Он работал на ликеро-водочном заводе, охранял проходную. Завод работал круглосуточно, выдавая  крайне необходимую народу продукцию. В ту ночь грузили фуры для Сыктывкара, и машины под погрузку и груженные сновали через проходную всю ночь. Он и его напарник к утру валились с ног, забегавшись к машинам и от них. Открывая-закрывая ворота и ставя печати на накладных о выпуске машины.

Домой он приехал в полусонном состоянии. Сбросив одежду на первом этаже, в гостиной, Он сразу отправился в душ, чтобы смыть пот и грязь. Минут двадцать простояв под струями воды, он вышел из ванной и нос к носу столкнулся с нею. Глаза ее метали молнии:

- Ты что тварь, не мог свою одежду прибрать?! Раскидал свои вонючие носки по всему дому! Я что обязана их собирать?! - и носки полетели ему в лицо.

Он молча поднял их и направился в спальню.

- Ты глухой, урод? Живешь в моем доме, сидишь на моей шее, жрешь тут, так будь добр...

Закончить Она не успела. Никто и никогда не позволял себе так оскорблять его. Тем более, без повода… Круто развернувшись, Он впечатал ей звонкую оплеуху, от которой Она отлетела в угол.

Он собрал свои вещи, которые поместились в одну большую сумку, и, хлопнув металлической дверью так, что весь огромный дом содрогнулся, уехал в свою однокомнатную "хрущобу".
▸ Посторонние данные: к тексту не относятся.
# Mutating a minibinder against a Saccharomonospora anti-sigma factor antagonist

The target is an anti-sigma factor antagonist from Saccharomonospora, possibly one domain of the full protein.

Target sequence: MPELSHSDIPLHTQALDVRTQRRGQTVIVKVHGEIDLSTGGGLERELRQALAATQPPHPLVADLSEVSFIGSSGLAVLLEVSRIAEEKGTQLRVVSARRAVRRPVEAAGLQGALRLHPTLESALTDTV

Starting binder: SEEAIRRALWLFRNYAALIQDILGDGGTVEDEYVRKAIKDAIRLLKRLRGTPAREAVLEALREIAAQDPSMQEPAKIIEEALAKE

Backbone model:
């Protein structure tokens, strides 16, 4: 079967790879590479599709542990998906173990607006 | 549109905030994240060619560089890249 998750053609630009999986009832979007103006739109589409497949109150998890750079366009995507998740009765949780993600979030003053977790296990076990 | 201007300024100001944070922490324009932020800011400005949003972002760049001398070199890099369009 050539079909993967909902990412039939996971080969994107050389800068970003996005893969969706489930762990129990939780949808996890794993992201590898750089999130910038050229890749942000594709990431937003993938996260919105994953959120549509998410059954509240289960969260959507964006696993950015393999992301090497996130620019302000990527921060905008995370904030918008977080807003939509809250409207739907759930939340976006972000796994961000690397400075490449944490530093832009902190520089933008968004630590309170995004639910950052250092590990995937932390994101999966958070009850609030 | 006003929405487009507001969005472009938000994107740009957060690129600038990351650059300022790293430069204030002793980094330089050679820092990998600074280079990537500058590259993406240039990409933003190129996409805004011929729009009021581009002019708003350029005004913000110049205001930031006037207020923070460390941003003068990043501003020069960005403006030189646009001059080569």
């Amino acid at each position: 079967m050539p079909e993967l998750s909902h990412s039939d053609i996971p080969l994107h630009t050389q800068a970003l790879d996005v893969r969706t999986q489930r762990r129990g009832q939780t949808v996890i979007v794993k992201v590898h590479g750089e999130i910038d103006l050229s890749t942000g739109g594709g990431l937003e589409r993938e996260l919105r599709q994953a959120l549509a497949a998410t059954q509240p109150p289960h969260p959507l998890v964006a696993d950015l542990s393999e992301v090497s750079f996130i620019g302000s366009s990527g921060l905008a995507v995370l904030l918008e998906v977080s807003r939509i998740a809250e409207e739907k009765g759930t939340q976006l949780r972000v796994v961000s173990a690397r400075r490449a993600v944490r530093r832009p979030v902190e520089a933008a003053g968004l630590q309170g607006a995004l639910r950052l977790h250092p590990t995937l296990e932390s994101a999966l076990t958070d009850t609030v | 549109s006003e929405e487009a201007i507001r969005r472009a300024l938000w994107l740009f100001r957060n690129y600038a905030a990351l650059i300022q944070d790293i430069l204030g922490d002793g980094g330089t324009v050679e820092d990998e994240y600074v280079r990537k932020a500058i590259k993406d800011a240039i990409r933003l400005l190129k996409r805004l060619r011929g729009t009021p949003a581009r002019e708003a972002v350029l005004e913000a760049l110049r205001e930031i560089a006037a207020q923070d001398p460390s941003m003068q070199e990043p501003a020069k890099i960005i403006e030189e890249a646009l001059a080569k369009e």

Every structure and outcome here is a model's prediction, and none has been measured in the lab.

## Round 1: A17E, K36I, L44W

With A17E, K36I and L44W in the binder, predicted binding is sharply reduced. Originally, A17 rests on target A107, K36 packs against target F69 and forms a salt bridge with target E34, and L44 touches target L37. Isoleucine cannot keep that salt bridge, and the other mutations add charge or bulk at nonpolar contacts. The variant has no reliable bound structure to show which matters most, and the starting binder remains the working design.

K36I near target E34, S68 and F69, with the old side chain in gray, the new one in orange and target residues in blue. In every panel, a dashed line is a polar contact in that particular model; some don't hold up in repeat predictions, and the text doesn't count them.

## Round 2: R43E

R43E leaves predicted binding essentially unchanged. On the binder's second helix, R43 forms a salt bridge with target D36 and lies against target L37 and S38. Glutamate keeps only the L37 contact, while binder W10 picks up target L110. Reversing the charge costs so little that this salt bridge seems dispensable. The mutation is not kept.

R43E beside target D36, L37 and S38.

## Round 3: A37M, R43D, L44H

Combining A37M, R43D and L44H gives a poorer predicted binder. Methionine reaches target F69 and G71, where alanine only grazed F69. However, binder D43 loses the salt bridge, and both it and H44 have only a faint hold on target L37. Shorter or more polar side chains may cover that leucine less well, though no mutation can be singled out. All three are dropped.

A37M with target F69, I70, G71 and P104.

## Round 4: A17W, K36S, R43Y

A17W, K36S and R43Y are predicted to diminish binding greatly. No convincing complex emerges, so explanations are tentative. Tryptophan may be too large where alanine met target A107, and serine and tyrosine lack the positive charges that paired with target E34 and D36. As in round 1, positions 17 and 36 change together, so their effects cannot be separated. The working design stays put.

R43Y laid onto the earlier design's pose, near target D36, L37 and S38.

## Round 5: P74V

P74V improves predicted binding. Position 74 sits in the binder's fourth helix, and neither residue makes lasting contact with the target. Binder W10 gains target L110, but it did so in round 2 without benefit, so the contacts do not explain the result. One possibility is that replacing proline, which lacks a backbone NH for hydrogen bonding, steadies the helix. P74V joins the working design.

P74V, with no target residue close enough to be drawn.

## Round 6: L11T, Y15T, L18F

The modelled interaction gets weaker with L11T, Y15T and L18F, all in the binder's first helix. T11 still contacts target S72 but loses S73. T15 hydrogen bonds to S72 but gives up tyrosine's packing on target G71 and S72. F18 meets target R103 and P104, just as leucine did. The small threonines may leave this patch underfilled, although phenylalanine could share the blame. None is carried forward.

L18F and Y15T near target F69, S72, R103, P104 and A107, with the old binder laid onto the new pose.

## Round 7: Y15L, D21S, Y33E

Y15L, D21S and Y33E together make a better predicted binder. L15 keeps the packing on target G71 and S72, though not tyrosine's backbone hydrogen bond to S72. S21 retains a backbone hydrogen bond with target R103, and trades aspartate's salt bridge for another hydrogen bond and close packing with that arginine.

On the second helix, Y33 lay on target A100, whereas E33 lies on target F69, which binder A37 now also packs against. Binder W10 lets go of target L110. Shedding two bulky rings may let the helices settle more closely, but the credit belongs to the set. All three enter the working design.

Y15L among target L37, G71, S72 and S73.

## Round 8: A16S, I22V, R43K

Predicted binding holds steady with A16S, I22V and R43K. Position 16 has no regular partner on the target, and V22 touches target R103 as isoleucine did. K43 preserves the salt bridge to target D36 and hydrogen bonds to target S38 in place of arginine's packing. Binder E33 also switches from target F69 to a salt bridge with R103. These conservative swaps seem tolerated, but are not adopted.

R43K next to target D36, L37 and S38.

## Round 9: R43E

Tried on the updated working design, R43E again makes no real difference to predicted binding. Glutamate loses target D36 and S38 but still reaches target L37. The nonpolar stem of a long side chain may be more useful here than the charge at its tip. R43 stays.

В 16-00 Он проснулся от ощущения тревоги. Это ощущение было выработано у него еще с войны. Он всегда чувствовал приближение опасности. И она явилась в образе двух сержантов с автоматами, за которыми стоял тип в гражданской одежде. Узнав у него фамилию, менты вломились в квартиру, и, предъявив постановление на обыск, перевернули все вверх дном, в поисках какого-то оружия.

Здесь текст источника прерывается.